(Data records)
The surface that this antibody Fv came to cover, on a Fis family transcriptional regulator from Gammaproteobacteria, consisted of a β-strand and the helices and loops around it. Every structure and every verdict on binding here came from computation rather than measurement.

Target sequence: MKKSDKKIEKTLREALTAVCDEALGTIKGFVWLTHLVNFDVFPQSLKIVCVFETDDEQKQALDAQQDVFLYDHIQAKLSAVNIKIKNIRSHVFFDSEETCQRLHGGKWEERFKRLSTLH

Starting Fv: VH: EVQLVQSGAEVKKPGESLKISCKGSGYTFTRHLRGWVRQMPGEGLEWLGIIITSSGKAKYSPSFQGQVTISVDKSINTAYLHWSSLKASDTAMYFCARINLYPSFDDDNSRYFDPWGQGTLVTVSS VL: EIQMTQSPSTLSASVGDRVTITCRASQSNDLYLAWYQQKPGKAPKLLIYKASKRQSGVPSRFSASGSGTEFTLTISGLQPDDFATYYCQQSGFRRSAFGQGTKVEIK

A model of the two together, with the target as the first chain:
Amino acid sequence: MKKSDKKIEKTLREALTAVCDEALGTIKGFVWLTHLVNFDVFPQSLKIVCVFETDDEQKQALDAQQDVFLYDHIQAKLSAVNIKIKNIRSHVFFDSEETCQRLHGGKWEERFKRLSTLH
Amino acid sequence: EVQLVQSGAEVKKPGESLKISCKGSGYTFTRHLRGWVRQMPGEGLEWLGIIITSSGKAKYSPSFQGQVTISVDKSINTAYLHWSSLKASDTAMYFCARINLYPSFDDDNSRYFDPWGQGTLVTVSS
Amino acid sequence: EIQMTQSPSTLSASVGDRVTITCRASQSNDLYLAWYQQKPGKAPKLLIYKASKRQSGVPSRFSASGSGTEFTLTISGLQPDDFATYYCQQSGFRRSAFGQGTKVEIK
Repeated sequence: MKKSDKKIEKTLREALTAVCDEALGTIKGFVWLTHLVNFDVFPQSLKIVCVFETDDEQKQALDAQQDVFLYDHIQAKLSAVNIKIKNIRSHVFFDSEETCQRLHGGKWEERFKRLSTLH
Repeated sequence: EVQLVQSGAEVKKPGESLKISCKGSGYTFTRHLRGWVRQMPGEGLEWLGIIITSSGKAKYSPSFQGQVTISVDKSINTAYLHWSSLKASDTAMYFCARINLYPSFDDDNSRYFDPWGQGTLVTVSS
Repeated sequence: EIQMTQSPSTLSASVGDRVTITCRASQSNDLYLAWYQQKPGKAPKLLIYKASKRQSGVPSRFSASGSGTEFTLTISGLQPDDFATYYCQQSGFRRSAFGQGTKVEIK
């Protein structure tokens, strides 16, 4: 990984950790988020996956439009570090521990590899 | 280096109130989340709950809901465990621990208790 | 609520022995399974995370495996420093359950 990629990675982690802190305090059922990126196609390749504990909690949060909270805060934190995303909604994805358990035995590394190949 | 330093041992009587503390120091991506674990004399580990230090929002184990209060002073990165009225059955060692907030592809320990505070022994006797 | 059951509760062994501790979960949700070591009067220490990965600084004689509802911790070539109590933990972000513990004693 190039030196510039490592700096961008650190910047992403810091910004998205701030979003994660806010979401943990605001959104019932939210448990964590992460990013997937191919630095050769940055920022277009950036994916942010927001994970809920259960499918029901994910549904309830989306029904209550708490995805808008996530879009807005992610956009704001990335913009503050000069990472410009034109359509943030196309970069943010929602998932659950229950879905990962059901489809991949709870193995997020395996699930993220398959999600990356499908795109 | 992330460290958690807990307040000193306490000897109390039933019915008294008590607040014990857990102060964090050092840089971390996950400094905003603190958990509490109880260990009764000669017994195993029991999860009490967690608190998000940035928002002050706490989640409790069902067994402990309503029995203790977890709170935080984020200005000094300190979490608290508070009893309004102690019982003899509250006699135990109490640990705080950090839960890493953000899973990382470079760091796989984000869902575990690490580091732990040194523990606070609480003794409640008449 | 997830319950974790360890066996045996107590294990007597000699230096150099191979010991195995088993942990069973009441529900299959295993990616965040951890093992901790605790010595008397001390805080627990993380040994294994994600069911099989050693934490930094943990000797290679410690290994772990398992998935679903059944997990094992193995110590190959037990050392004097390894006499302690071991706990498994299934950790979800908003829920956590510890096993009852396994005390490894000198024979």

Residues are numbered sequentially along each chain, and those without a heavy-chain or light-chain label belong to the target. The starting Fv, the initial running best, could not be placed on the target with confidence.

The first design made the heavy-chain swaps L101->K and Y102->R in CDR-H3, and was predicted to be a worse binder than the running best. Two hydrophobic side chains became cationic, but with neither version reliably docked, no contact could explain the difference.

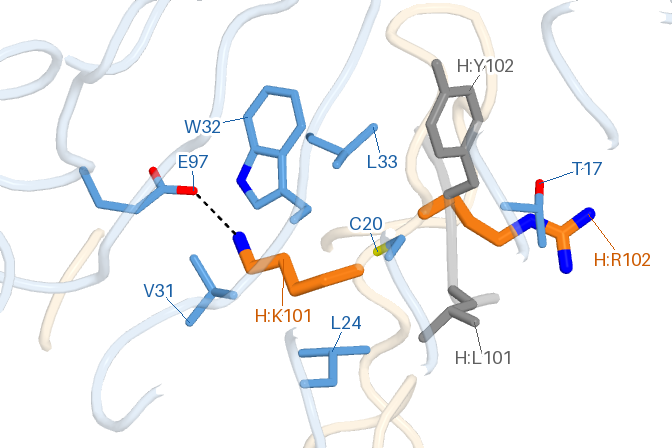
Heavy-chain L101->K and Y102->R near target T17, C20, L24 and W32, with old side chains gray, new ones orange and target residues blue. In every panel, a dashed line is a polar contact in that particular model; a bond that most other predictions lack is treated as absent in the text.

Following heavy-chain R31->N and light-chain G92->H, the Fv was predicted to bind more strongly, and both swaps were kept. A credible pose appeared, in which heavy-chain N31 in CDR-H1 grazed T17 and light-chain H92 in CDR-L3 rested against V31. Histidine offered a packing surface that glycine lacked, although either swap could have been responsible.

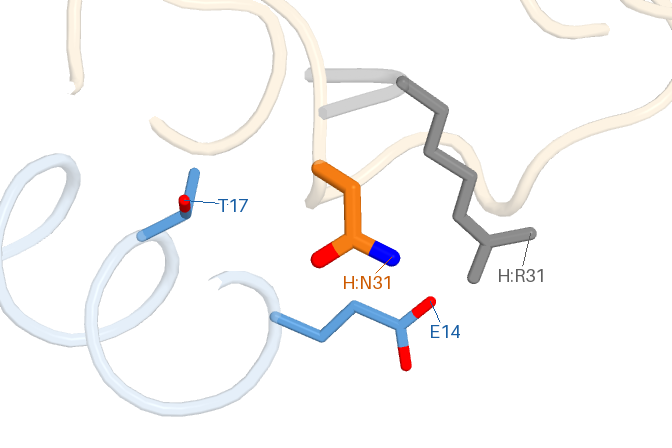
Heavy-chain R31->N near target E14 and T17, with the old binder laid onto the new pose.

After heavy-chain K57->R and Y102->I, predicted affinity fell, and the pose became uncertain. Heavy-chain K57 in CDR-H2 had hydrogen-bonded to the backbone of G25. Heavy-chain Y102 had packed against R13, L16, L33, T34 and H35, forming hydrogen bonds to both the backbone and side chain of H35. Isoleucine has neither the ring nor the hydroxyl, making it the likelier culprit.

■ Problem to work on: Which lines of the data include "neither"? Copy each of them.

■ Answer section:
The first design made the heavy-chain swaps L101->K and Y102->R in CDR-H3, and was predicted to be a worse binder than the running best. Two hydrophobic side chains became cationic, but with neither version reliably docked, no contact could explain the difference.
After heavy-chain K57->R and Y102->I, predicted affinity fell, and the pose became uncertain. Heavy-chain K57 in CDR-H2 had hydrogen-bonded to the backbone of G25. Heavy-chain Y102 had packed against R13, L16, L33, T34 and H35, forming hydrogen bonds to both the backbone and side chain of H35. Isoleucine has neither the ring nor the hydroxyl, making it the likelier culprit.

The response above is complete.